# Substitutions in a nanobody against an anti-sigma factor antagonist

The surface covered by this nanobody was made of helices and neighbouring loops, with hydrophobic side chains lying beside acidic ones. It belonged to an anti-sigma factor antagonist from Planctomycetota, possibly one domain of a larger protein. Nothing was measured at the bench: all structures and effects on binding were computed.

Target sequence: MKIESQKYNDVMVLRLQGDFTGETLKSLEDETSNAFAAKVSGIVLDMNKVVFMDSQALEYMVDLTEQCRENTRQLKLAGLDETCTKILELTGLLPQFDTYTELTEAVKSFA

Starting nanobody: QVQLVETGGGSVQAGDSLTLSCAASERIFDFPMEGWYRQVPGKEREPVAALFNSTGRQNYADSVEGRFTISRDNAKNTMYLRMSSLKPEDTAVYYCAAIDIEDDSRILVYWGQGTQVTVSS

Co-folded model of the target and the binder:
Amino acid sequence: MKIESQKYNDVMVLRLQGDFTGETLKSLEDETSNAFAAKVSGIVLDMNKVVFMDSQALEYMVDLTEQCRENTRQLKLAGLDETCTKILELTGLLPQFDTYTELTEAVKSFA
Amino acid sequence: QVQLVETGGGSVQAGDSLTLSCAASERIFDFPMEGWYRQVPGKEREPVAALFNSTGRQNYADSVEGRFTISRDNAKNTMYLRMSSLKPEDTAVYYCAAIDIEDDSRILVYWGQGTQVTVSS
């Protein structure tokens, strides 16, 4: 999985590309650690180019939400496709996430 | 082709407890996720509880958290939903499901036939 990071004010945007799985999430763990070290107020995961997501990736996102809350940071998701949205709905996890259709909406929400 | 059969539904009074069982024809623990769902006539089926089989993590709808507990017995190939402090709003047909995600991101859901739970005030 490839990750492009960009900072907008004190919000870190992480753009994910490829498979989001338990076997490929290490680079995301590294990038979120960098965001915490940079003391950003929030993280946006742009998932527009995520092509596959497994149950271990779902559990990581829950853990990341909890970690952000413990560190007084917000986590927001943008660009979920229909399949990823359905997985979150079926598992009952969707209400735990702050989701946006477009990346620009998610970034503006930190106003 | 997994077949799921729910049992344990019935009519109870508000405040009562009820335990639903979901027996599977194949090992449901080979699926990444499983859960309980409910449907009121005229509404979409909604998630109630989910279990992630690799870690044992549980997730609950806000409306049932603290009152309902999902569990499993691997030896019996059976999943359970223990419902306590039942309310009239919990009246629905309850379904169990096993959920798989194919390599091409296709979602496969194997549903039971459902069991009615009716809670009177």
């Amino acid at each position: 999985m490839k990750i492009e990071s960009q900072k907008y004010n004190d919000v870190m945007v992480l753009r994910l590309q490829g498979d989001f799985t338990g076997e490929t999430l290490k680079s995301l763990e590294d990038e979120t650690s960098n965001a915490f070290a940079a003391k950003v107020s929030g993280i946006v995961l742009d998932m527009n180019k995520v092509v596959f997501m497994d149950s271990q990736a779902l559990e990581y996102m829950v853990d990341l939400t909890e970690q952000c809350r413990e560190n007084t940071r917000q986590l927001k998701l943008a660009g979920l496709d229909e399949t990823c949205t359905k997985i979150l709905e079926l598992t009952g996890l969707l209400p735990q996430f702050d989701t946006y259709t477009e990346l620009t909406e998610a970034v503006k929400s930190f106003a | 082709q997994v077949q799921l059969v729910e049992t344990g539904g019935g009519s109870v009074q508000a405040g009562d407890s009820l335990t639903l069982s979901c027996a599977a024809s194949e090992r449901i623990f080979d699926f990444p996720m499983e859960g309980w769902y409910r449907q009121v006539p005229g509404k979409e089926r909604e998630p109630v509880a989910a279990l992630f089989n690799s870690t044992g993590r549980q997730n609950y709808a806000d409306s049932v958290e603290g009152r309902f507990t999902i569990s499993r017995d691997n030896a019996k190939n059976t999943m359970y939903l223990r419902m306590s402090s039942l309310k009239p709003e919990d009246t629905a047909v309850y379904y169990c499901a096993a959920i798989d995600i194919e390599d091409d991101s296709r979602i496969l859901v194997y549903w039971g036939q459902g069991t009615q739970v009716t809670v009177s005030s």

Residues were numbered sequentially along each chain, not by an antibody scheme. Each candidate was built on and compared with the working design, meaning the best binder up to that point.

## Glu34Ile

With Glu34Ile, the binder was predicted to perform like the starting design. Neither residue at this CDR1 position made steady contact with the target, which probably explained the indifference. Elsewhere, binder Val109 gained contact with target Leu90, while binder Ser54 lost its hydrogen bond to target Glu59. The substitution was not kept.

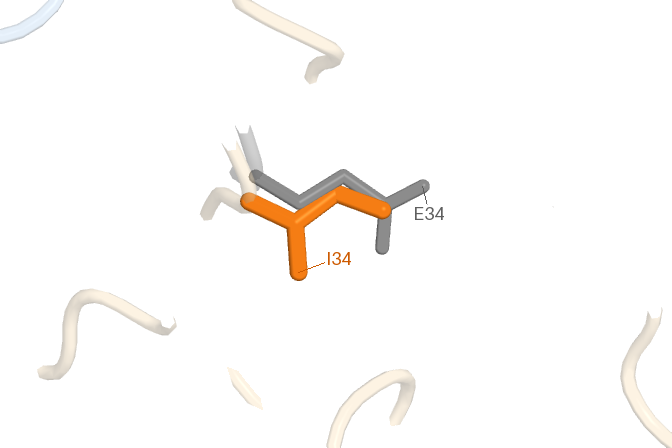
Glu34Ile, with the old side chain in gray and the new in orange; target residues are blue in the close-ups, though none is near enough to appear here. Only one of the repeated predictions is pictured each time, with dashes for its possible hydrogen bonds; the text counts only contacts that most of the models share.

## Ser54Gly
+-------+
= EXERCISE PROMPT =
Exact copies of the entries above are needed, with every picture removed.

= FINAL ANSWER =
# Substitutions in a nanobody against an anti-sigma factor antagonist

The surface covered by this nanobody was made of helices and neighbouring loops, with hydrophobic side chains lying beside acidic ones. It belonged to an anti-sigma factor antagonist from Planctomycetota, possibly one domain of a larger protein. Nothing was measured at the bench: all structures and effects on binding were computed.

Target sequence: MKIESQKYNDVMVLRLQGDFTGETLKSLEDETSNAFAAKVSGIVLDMNKVVFMDSQALEYMVDLTEQCRENTRQLKLAGLDETCTKILELTGLLPQFDTYTELTEAVKSFA

Starting nanobody: QVQLVETGGGSVQAGDSLTLSCAASERIFDFPMEGWYRQVPGKEREPVAALFNSTGRQNYADSVEGRFTISRDNAKNTMYLRMSSLKPEDTAVYYCAAIDIEDDSRILVYWGQGTQVTVSS

Co-folded model of the target and the binder:
Amino acid sequence: MKIESQKYNDVMVLRLQGDFTGETLKSLEDETSNAFAAKVSGIVLDMNKVVFMDSQALEYMVDLTEQCRENTRQLKLAGLDETCTKILELTGLLPQFDTYTELTEAVKSFA
Amino acid sequence: QVQLVETGGGSVQAGDSLTLSCAASERIFDFPMEGWYRQVPGKEREPVAALFNSTGRQNYADSVEGRFTISRDNAKNTMYLRMSSLKPEDTAVYYCAAIDIEDDSRILVYWGQGTQVTVSS
């Protein structure tokens, strides 16, 4: 999985590309650690180019939400496709996430 | 082709407890996720509880958290939903499901036939 990071004010945007799985999430763990070290107020995961997501990736996102809350940071998701949205709905996890259709909406929400 | 059969539904009074069982024809623990769902006539089926089989993590709808507990017995190939402090709003047909995600991101859901739970005030 490839990750492009960009900072907008004190919000870190992480753009994910490829498979989001338990076997490929290490680079995301590294990038979120960098965001915490940079003391950003929030993280946006742009998932527009995520092509596959497994149950271990779902559990990581829950853990990341909890970690952000413990560190007084917000986590927001943008660009979920229909399949990823359905997985979150079926598992009952969707209400735990702050989701946006477009990346620009998610970034503006930190106003 | 997994077949799921729910049992344990019935009519109870508000405040009562009820335990639903979901027996599977194949090992449901080979699926990444499983859960309980409910449907009121005229509404979409909604998630109630989910279990992630690799870690044992549980997730609950806000409306049932603290009152309902999902569990499993691997030896019996059976999943359970223990419902306590039942309310009239919990009246629905309850379904169990096993959920798989194919390599091409296709979602496969194997549903039971459902069991009615009716809670009177």
């Amino acid at each position: 999985m490839k990750i492009e990071s960009q900072k907008y004010n004190d919000v870190m945007v992480l753009r994910l590309q490829g498979d989001f799985t338990g076997e490929t999430l290490k680079s995301l763990e590294d990038e979120t650690s960098n965001a915490f070290a940079a003391k950003v107020s929030g993280i946006v995961l742009d998932m527009n180019k995520v092509v596959f997501m497994d149950s271990q990736a779902l559990e990581y996102m829950v853990d990341l939400t909890e970690q952000c809350r413990e560190n007084t940071r917000q986590l927001k998701l943008a660009g979920l496709d229909e399949t990823c949205t359905k997985i979150l709905e079926l598992t009952g996890l969707l209400p735990q996430f702050d989701t946006y259709t477009e990346l620009t909406e998610a970034v503006k929400s930190f106003a | 082709q997994v077949q799921l059969v729910e049992t344990g539904g019935g009519s109870v009074q508000a405040g009562d407890s009820l335990t639903l069982s979901c027996a599977a024809s194949e090992r449901i623990f080979d699926f990444p996720m499983e859960g309980w769902y409910r449907q009121v006539p005229g509404k979409e089926r909604e998630p109630v509880a989910a279990l992630f089989n690799s870690t044992g993590r549980q997730n609950y709808a806000d409306s049932v958290e603290g009152r309902f507990t999902i569990s499993r017995d691997n030896a019996k190939n059976t999943m359970y939903l223990r419902m306590s402090s039942l309310k009239p709003e919990d009246t629905a047909v309850y379904y169990c499901a096993a959920i798989d995600i194919e390599d091409d991101s296709r979602i496969l859901v194997y549903w039971g036939q459902g069991t009615q739970v009716t809670v009177s005030s």

Residues were numbered sequentially along each chain, not by an antibody scheme. Each candidate was built on and compared with the working design, meaning the best binder up to that point.

## Glu34Ile

With Glu34Ile, the binder was predicted to perform like the starting design. Neither residue at this CDR1 position made steady contact with the target, which probably explained the indifference. Elsewhere, binder Val109 gained contact with target Leu90, while binder Ser54 lost its hydrogen bond to target Glu59. The substitution was not kept.

Glu34Ile, with the old side chain in gray and the new in orange; target residues are blue in the close-ups, though none is near enough to appear here. Only one of the repeated predictions is pictured each time, with dashes for its possible hydrogen bonds; the text counts only contacts that most of the models share.

## Ser54Gly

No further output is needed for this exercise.